In some cases, magnetic resonance imaging can be accompanied by the injection of contrast medium, or a substance (gadolinium) that helps to better identify abnormal areas within the body.
At the end of the exam, you can go home, even driving the car: there are no particular limitations except for specific cases.
How long does it last
The duration of the MRI can vary depending on the part of the body being examined. It can last 15-20 minutes for small districts up to 60 minutes in the case of large areas or which include several districts. In the latter situation, there is the possibility of getting up for a few minutes between one sequence and the next.
How to prepare
Generally, the MRI does not require a particular preparation. In fact, in the days preceding the exam, you can follow the usual diet and take the usual drugs. However, there are some small precautions to follow including:
- avoid wearing metal elements (watches, belts, buttons, keys, jewelry, piercings, magnetic cards, mobile phones, removable dental prostheses, contact lenses, hearing aids) that must in any case be removed before the examination because they could cause interference;
- avoid wearing makeup or applying hairspray on your head if you have to perform an MRI in this area as these products may contain metal elements.
In the event that a contrast injection with gadolinium is required, the doctor may evaluate a specific treatment to avoid any allergic reactions to this substance. Similarly, for mothers who are breastfeeding and who have to perform MRI with contrast medium, they are asked to collect the milk before the examination for the following 24 hours, so as not to risk that the substance can pass to the baby .
There are cases where MRI cannot be performed or is not recommended for example:
- on patients who wear metal structures such as prostheses, heart valves, screws. In the event that there are fixed metal prostheses, the examination can be evaluated taking into account that the part to be examined must be far from the prosthesis itself;
- on people with pacemakers;
- on pregnant women for the first 3 months of gestation. In the following months, the magnetic resonance imaging must be performed after medical evaluation;
- on subjects suffering from claustrophobia.

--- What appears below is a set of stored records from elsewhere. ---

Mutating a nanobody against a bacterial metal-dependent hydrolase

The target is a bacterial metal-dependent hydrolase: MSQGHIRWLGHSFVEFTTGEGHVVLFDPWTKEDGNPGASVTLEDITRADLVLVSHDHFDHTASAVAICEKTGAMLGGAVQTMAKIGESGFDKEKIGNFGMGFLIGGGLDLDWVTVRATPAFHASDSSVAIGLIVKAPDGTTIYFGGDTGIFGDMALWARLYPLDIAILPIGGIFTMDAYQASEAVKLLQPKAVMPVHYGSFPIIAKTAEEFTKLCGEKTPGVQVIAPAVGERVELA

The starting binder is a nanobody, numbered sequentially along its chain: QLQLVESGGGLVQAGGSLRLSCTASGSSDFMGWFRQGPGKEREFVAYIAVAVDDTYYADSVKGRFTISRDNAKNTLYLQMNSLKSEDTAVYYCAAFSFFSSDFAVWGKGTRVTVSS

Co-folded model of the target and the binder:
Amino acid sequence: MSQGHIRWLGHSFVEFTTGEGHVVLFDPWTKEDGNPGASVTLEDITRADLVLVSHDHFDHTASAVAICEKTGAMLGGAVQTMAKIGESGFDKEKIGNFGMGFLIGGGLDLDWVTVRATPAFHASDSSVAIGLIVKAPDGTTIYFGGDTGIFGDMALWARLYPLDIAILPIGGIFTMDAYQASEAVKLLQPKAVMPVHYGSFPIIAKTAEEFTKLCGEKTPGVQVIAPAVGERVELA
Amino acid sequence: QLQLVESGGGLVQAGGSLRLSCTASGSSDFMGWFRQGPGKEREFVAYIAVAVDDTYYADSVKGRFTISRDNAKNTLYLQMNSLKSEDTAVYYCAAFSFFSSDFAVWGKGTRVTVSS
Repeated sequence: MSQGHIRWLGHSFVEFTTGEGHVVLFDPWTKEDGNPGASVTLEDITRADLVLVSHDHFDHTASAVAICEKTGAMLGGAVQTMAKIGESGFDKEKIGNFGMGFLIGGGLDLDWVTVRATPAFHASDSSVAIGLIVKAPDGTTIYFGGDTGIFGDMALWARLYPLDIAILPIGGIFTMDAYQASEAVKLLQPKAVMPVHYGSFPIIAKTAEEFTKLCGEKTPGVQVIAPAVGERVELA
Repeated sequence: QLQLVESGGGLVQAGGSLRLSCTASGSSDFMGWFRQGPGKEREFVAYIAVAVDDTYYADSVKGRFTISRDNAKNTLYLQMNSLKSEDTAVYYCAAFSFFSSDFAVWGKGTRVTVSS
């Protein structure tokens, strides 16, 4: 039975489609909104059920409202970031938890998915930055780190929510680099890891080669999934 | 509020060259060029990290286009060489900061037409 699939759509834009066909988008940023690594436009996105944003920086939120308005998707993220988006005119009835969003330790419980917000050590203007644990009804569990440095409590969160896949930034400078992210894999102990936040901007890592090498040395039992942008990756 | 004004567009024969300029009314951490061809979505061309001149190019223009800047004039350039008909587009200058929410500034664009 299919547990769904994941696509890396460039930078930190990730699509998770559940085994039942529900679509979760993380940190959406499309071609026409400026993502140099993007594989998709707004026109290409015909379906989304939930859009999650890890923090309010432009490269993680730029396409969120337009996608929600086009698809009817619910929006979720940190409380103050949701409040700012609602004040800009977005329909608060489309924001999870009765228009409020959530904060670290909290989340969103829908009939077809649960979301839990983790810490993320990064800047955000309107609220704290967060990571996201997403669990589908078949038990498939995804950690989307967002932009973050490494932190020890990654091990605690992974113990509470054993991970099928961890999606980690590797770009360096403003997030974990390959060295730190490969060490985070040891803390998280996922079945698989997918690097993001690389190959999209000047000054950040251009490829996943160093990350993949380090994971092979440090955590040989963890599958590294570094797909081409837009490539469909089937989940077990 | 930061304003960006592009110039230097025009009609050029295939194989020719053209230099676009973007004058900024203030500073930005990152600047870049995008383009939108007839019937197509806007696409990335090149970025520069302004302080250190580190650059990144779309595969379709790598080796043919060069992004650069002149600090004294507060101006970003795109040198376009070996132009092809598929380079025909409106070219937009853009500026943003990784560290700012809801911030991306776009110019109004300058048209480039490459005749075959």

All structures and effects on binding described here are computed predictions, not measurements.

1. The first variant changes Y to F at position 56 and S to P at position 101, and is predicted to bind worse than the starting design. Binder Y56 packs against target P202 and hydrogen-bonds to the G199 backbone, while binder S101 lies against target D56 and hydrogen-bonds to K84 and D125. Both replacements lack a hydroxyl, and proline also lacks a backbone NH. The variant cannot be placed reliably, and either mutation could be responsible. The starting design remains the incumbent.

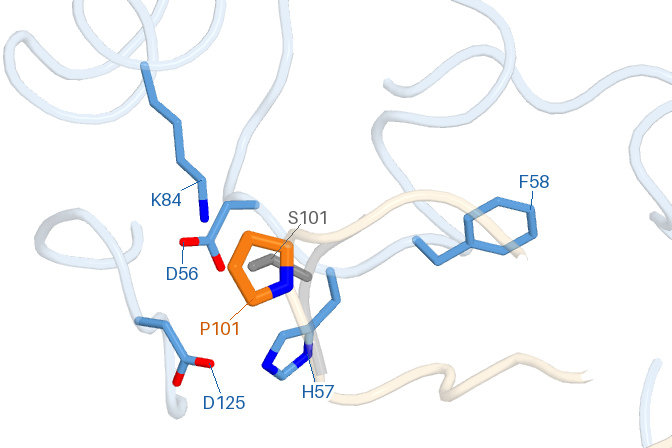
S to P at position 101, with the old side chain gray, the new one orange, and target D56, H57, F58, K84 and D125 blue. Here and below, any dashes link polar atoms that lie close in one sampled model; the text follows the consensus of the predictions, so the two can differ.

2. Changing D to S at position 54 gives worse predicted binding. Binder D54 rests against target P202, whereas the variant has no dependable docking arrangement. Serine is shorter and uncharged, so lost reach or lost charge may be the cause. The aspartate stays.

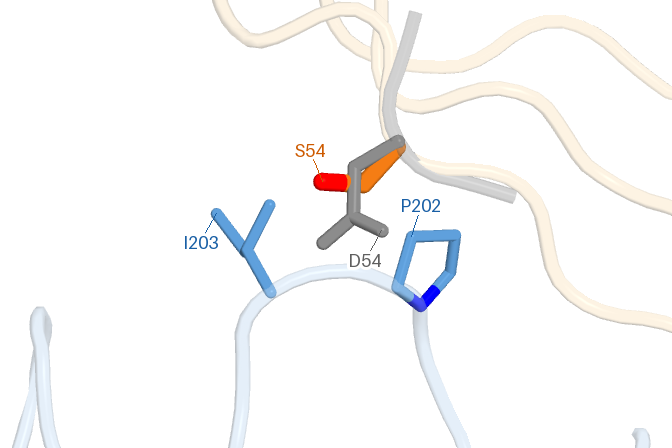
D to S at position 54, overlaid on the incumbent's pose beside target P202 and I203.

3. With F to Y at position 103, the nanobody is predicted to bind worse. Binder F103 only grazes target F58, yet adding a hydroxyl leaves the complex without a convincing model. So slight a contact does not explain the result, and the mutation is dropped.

In addition, women with a uterine contraceptive must make sure, following the magnetic resonance, that it has not moved due to the effect of the magnetic fields produced during the examination.
MRI is not painful, however you may experience some discomfort such as a slight sense of claustrophobia, a feeling of heating in some parts of the body, a loud noise caused by the machine in operation (which can be solved by applying earplugs and headphones that are provided by medical staff), involuntary muscle contraction.
In general, these are minor annoyances that shouldn't cause concern. Otherwise, in the event that they are accentuated or if you have doubts, it is good to promptly notify the doctor.
In short, magnetic resonance is an examination which, precisely because of its non-invasive nature, does not require special attention and does not cause pain. Just follow the suggestions of the medical staff and the examination will take place without problems.